### What you will do
Say how many lines in the entries below have the word "containing" in them, giving only the number.

### Provided records
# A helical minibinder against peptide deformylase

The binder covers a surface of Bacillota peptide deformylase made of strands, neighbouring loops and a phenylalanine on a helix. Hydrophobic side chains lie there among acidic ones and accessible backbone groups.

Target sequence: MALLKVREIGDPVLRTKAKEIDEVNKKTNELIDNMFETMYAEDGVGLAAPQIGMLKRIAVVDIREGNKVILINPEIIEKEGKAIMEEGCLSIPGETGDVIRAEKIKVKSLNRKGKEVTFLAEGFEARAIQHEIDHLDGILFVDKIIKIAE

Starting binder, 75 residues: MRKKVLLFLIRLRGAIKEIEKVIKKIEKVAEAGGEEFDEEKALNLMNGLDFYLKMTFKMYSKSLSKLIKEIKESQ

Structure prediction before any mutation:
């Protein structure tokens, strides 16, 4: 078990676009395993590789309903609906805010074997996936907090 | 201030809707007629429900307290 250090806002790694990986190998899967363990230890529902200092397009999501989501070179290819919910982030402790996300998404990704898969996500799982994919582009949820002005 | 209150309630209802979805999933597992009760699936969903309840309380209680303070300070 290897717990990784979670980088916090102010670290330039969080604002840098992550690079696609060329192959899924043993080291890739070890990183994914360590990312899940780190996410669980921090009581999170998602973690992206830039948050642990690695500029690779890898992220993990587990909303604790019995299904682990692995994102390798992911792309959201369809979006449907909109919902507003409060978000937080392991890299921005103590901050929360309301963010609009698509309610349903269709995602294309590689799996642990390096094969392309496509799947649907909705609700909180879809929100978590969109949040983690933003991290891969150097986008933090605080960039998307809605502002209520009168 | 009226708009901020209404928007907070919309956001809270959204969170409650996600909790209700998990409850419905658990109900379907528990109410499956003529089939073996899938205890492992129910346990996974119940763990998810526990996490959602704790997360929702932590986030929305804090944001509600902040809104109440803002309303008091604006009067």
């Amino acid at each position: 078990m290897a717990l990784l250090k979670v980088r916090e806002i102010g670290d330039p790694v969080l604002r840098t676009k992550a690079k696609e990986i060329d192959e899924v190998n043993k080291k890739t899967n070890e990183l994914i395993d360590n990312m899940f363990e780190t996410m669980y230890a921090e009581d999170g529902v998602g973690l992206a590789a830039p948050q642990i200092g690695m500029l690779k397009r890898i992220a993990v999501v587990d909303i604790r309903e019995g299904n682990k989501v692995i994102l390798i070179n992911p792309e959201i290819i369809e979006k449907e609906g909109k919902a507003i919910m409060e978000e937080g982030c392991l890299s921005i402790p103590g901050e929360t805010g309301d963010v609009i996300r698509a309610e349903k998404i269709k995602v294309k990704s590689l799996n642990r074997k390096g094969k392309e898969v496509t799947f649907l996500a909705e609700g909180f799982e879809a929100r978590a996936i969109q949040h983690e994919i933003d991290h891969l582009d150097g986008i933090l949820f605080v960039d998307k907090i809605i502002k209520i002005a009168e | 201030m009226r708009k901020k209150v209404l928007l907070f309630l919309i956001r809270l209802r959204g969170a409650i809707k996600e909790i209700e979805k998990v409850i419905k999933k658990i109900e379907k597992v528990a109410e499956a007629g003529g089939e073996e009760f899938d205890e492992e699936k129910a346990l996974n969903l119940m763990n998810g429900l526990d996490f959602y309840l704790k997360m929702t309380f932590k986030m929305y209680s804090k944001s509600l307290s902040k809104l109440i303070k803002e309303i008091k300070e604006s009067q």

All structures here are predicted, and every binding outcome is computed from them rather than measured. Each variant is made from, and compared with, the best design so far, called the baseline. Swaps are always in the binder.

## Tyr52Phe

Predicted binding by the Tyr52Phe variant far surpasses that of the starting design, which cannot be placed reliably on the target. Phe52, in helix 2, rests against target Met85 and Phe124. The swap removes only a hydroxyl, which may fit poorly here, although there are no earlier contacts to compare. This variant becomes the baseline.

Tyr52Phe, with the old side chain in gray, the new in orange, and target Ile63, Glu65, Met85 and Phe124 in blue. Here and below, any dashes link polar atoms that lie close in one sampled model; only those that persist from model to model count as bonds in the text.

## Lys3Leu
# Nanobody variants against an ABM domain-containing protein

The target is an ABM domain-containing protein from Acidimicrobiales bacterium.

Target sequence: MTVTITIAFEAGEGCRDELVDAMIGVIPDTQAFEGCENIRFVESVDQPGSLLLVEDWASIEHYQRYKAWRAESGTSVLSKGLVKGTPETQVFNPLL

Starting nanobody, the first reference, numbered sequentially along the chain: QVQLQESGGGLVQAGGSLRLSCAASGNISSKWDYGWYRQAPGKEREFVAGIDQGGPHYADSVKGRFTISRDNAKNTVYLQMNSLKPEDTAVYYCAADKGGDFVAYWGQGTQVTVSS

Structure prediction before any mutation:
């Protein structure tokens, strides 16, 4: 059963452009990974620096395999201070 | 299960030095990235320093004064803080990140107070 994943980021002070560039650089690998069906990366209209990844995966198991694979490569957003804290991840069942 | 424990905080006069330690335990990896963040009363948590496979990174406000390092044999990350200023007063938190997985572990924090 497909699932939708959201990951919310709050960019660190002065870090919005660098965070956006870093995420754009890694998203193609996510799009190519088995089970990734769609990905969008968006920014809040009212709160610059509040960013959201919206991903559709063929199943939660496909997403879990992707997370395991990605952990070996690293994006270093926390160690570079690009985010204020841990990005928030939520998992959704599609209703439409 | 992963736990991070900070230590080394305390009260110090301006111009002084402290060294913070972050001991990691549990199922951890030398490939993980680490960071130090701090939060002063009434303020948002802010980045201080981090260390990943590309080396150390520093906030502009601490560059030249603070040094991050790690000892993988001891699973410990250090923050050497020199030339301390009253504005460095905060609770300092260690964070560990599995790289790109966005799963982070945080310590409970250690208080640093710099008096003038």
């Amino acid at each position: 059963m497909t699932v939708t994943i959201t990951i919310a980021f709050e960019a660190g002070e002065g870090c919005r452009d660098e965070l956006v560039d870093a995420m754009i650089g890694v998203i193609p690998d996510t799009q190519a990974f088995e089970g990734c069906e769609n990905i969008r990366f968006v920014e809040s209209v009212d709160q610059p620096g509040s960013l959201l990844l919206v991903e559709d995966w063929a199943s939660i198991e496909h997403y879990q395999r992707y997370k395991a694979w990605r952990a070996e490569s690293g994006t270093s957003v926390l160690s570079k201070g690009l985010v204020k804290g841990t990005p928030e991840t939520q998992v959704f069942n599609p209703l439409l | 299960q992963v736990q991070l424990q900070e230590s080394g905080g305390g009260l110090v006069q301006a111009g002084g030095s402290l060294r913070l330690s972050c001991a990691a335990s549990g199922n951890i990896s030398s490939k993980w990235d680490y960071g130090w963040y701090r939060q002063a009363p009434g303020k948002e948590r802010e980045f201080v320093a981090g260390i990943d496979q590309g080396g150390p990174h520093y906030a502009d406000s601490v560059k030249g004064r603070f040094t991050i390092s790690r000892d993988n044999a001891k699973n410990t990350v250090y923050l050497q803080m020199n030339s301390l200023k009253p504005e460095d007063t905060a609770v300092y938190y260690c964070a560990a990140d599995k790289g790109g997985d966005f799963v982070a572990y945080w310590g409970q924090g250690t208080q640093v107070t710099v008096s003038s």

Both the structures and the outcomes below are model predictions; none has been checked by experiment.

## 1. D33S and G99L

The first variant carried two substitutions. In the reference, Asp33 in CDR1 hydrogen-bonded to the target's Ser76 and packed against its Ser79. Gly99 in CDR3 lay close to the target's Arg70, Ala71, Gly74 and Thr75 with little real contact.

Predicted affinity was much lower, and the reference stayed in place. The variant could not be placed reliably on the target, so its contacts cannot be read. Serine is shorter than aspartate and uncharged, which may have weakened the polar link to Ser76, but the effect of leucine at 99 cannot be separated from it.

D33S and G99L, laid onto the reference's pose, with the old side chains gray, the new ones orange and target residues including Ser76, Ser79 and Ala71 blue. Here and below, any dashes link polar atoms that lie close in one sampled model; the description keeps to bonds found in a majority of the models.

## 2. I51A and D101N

### Reply to the exercise
2